Action item →
From the data below, set down exactly the lines between the one holding "VL D96W is shown with target K2 and F18." and the one holding "Engineer: On that", inclusive, and no others.

Task inputs →
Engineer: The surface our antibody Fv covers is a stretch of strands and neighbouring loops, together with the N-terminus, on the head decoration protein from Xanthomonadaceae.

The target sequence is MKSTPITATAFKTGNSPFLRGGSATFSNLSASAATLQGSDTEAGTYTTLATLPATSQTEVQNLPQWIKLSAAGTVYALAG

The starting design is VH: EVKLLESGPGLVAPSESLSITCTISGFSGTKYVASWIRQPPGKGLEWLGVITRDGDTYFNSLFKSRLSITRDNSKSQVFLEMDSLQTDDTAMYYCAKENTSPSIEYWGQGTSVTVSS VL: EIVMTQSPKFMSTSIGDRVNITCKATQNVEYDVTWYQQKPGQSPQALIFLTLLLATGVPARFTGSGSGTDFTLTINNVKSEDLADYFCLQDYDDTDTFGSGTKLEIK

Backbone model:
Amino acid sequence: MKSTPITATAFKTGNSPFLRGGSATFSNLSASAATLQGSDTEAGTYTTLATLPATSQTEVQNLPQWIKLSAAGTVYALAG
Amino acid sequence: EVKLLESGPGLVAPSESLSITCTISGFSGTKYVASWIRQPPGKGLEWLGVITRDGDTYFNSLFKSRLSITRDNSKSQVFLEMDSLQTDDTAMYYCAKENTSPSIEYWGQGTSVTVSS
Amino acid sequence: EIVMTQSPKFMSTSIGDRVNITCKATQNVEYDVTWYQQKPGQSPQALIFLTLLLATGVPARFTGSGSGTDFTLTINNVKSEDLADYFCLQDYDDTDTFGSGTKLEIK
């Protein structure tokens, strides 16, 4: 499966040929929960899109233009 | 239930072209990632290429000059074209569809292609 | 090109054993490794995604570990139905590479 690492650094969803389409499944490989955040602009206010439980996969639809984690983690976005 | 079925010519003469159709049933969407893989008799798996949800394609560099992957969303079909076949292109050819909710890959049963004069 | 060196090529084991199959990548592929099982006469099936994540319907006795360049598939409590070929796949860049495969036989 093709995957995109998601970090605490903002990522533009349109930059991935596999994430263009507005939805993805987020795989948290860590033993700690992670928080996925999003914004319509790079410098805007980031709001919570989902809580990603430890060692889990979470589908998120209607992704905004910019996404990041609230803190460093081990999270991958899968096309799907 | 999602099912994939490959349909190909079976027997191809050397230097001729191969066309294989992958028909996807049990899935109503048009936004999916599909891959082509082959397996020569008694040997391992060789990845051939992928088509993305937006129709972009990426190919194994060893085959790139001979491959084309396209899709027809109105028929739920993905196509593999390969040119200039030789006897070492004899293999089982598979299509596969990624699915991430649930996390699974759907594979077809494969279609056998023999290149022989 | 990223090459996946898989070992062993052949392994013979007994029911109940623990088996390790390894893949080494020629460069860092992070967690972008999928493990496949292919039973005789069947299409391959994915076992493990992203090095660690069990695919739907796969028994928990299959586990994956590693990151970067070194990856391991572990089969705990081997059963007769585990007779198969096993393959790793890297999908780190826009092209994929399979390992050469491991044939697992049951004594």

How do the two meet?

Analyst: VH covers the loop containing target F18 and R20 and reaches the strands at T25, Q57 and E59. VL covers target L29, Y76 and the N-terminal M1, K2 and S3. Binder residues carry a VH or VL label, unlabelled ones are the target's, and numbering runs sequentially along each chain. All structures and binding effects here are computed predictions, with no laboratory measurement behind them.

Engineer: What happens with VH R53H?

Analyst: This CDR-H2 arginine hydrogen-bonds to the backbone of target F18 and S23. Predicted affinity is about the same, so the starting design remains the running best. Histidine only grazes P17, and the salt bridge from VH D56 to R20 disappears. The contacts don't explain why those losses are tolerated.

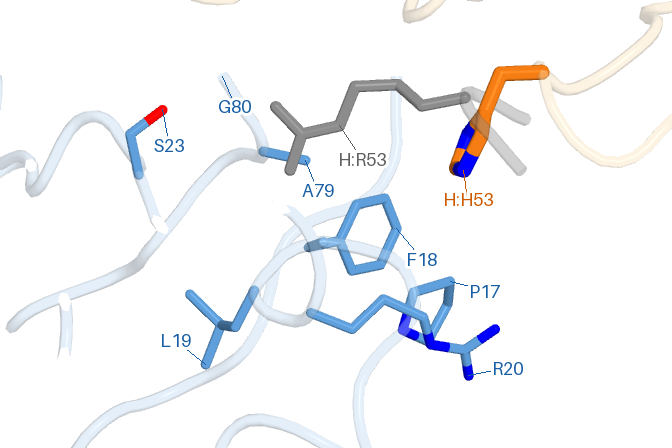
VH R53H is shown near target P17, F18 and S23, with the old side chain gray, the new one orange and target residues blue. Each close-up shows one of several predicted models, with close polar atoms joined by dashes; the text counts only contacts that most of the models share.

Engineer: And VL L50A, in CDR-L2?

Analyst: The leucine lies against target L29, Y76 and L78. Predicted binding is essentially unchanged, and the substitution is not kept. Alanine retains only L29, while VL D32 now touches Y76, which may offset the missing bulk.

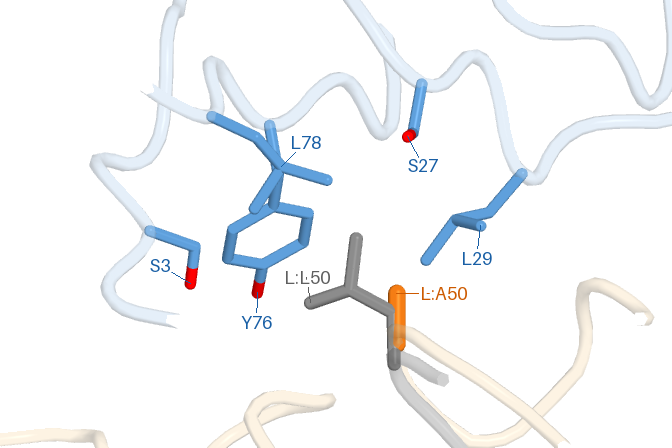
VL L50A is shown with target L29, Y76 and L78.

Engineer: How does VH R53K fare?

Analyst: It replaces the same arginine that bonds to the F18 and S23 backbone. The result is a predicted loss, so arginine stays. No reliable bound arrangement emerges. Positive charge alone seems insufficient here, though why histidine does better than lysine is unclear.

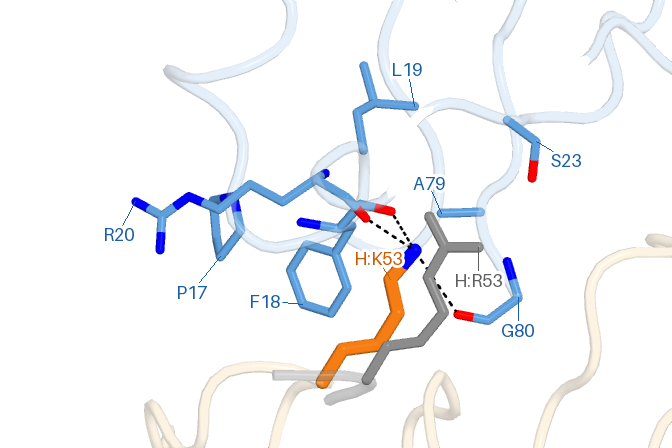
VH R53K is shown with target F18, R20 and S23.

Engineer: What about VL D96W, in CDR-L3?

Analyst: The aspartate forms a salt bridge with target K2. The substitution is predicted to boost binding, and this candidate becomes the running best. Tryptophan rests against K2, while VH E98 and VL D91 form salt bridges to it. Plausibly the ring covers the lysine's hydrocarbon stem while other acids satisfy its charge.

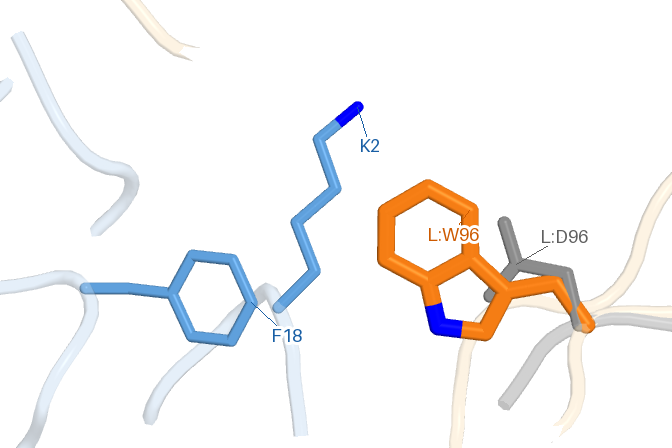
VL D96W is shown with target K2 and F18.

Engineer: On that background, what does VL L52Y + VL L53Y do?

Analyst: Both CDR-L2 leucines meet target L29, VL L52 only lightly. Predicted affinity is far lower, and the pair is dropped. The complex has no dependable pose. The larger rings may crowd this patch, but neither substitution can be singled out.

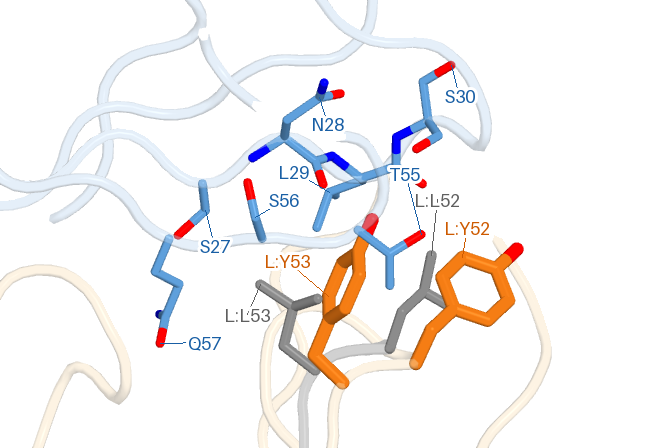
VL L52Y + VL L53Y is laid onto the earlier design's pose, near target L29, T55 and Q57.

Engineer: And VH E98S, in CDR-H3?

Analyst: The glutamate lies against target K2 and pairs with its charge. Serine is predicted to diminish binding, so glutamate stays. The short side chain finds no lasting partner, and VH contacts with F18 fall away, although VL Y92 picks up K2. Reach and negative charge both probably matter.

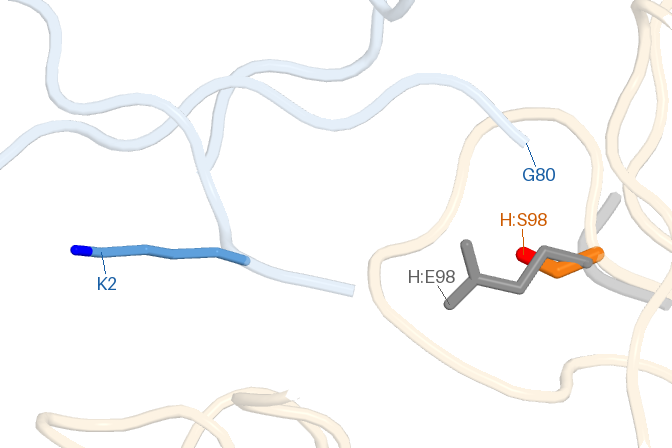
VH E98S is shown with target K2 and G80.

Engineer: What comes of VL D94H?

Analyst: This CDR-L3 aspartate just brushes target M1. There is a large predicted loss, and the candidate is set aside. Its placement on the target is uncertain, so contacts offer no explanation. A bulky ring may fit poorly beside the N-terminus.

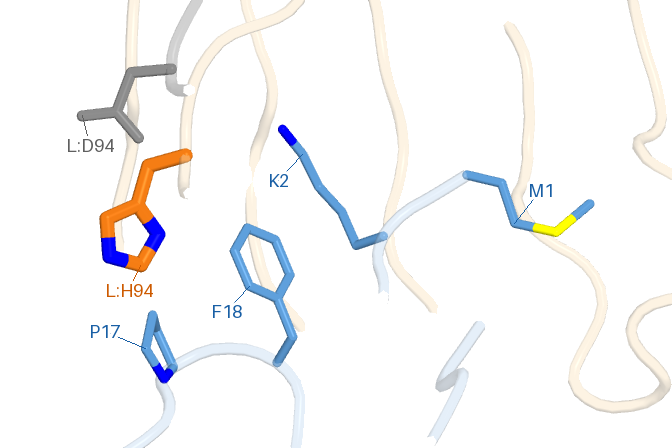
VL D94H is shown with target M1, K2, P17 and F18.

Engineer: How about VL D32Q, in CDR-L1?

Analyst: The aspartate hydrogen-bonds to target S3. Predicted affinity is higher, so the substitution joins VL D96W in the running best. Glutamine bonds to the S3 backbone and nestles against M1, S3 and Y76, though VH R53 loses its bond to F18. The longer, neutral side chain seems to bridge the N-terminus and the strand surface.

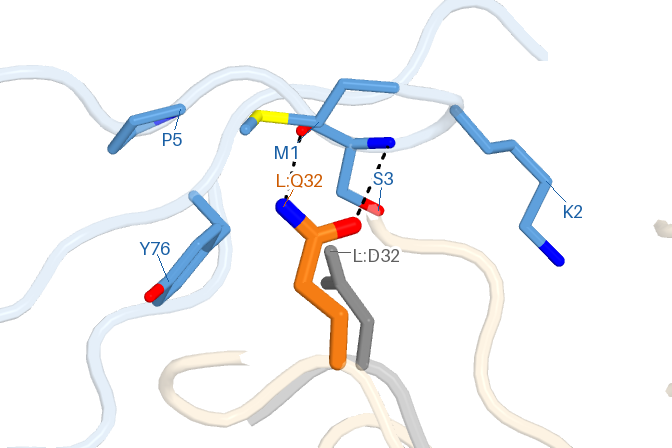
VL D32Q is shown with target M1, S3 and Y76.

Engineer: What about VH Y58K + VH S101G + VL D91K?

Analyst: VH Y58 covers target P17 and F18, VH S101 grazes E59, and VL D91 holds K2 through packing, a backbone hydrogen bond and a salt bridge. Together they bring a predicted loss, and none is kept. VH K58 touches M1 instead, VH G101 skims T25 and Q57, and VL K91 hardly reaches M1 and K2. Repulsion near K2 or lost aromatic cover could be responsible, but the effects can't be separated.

Problem solution →
VL D96W is shown with target K2 and F18.

Engineer: On that background, what does VL L52Y + VL L53Y do?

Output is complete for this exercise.